6.1.8 Deputy J.J. Huet:

For one awful moment I thought I was going to have to speak after that brilliant speech from my Minister, Deputy de Faye, but luckily enough there were some more lights in between.  Sir, I am going to be very quick and the reason I got to my feet was I felt quite sorry for Senator Perchard when everyone kept having a go about the status quo and I was really standing here to say, can we add number 5, i.e. status quo?  I know it is not what everybody wants, but if that is what is needed to make it acceptable… I know as Senator Stuart Syvret has said, that it does not have all the pros and cons and it does not have all the details, but is it possible to just add status quo, or not, Sir?  That is basically what I am saying.

The Bailiff:

Certainly one cannot add it now, Deputy.  The proposition has been lodged for the required period and no amendment has been tabled.  So, no, it cannot be added at this stage.

Deputy J.J. Huet:

As I say, that was all it was, Sir, as I really thought if we could have, we should have.  No problems.  Thank you.

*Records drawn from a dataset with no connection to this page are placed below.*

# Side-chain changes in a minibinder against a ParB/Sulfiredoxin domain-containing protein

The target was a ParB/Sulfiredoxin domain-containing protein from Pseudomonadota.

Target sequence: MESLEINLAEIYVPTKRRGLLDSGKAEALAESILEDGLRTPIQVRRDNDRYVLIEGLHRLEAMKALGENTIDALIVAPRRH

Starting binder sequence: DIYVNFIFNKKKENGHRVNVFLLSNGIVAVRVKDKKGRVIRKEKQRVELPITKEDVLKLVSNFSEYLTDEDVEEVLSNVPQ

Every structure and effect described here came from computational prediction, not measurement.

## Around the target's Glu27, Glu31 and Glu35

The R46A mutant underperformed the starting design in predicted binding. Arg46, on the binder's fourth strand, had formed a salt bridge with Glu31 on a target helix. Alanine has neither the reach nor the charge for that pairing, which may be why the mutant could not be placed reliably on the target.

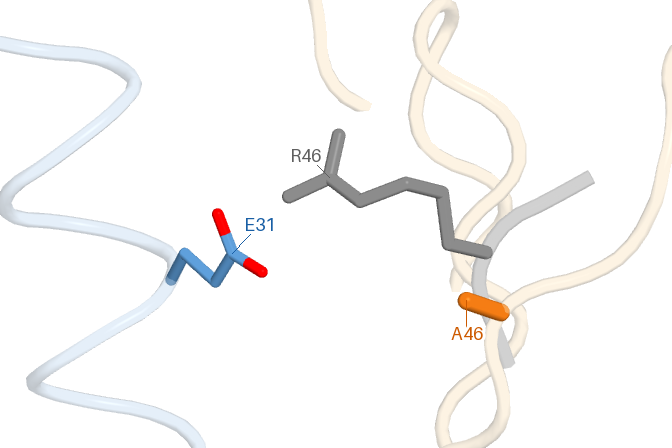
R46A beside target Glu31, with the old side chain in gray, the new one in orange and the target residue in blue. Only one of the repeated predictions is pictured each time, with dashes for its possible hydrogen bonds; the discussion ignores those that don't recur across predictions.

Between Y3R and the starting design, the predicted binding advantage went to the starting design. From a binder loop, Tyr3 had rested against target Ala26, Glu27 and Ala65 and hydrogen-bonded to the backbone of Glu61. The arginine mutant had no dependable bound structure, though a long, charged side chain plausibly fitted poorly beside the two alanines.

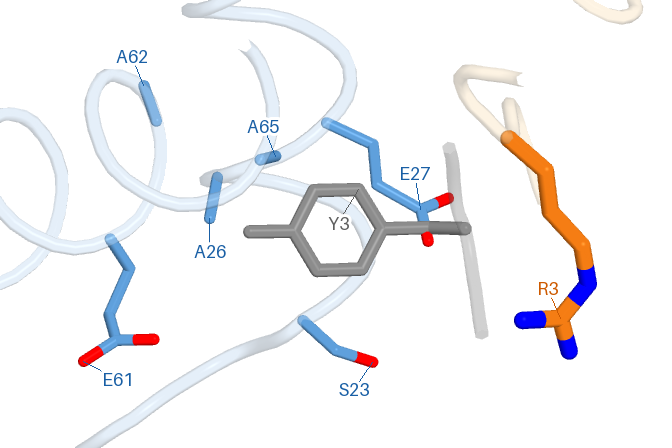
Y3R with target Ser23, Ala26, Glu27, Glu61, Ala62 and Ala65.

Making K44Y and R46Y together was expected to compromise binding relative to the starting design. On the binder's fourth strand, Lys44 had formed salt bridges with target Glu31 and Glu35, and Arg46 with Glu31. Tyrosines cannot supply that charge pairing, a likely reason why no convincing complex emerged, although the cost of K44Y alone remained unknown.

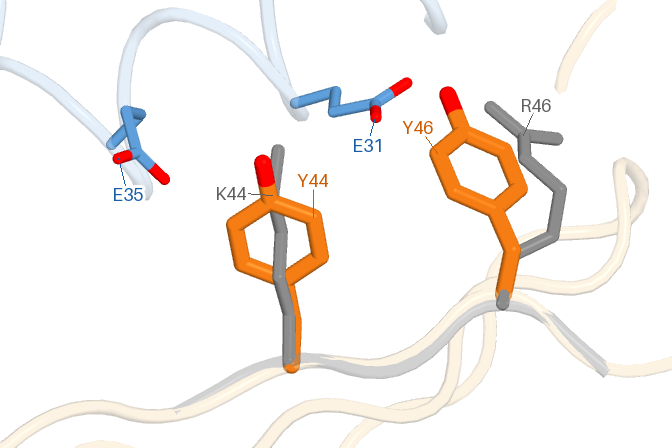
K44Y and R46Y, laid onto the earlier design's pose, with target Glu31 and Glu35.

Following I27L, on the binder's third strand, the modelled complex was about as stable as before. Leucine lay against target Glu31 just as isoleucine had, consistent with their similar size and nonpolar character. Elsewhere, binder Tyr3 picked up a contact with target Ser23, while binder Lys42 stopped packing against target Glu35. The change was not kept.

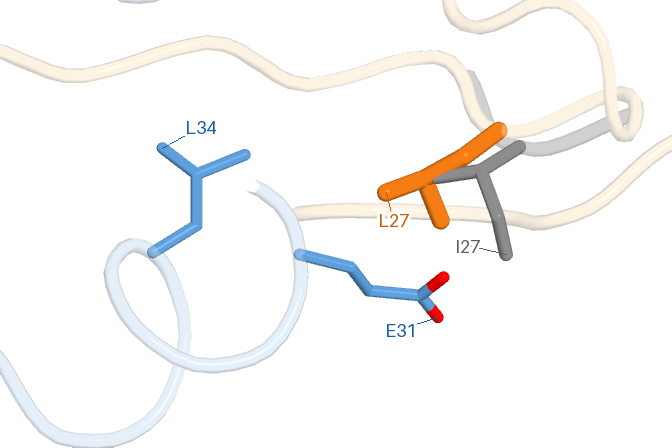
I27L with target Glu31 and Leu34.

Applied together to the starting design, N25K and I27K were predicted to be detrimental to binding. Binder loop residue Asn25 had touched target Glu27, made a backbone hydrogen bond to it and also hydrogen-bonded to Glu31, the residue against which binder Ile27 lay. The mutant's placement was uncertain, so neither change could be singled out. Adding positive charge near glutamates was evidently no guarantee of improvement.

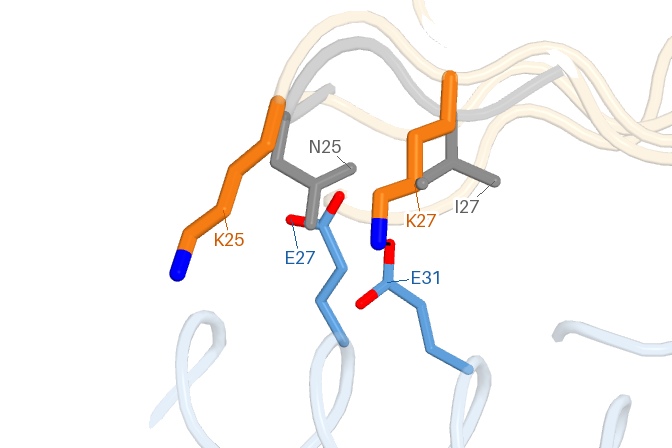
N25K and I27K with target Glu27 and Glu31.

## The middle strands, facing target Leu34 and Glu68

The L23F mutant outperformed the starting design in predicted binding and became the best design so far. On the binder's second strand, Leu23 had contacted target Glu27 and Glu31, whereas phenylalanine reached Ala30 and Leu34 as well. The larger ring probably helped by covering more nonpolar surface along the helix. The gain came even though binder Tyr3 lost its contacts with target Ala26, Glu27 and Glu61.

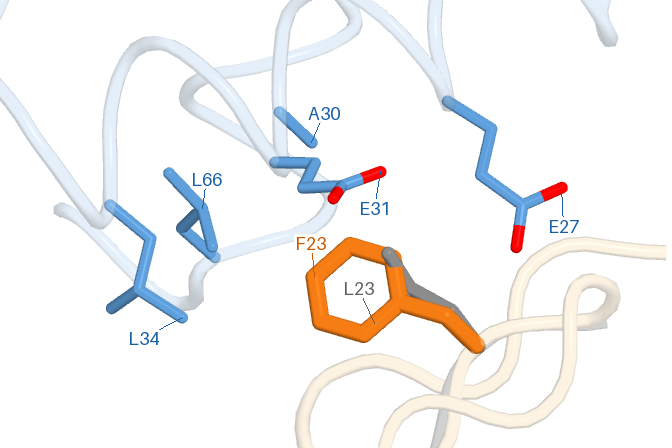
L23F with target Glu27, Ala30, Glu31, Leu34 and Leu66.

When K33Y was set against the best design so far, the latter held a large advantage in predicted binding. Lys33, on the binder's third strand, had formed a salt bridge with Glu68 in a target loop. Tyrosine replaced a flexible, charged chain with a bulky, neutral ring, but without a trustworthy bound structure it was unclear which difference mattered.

6.1.9 Deputy F.J. Hill of St. Martin:

I had hoped that people were not going to throw this out simply because they think there is the odd flaw or 2 in the way it has been put together, because I would hope, possibly, if it does come back to the House that the status quo can be added to it because I think that is very important.  I think probably where Senator Perchard, like a lot of others of us have thought as well… that people feel that there should be change and had not really thought of leaving status quo as an option and possibly that is the reason why it was left out but no doubt Senator Perchard will tell us his reasons.  A number of people today have spoken about giving the public a choice and yet we have not given them one yet.  Also give the public a say to have an opportunity to air their views; and also the public, give them the right to vote for what they want.  Throughout the whole process, although we have had public hall meetings, we have JEP (Jersey Evening Post) polls, we have M.O.R.I. polls, we have had the radio phone-in polls: at no time have the public really had an opportunity to go into a ballot box, or into a public hall and put what they would like to say, put a tick against the box of the options they want, and what we have today is that opportunity.  We are giving the public the opportunity and I hear what other people have said today that we could not make our mind up, and I think most of us were amused by Senator Norman’s speech, however, I think what he had to say at the very end was the important piece, that even though we may well have rejected these as States Members… and in fairness I voted against everything today because I really felt the only way forward really was supporting what Senator Perchard’s proposition had today because of all the ones I prefer, option 4 - which I had brought to the States when we had the debate some time ago.  But again, what we will see by having this, if indeed it is successful and I hope it is, is that when the public come back that may well be one of the best options.  That is the way forward, but what I would ask Members is to give it a try.  We have got nowhere so far, and at least if we keep the wheels turning this will help.  So, it is not obligatory.  It is only advice but at least help States Members concentrate their minds.  Possibly we will get that change, I think, which we all thought was going to be achieved when we agreed to Clothier about 7 years ago.  Thank you, Sir.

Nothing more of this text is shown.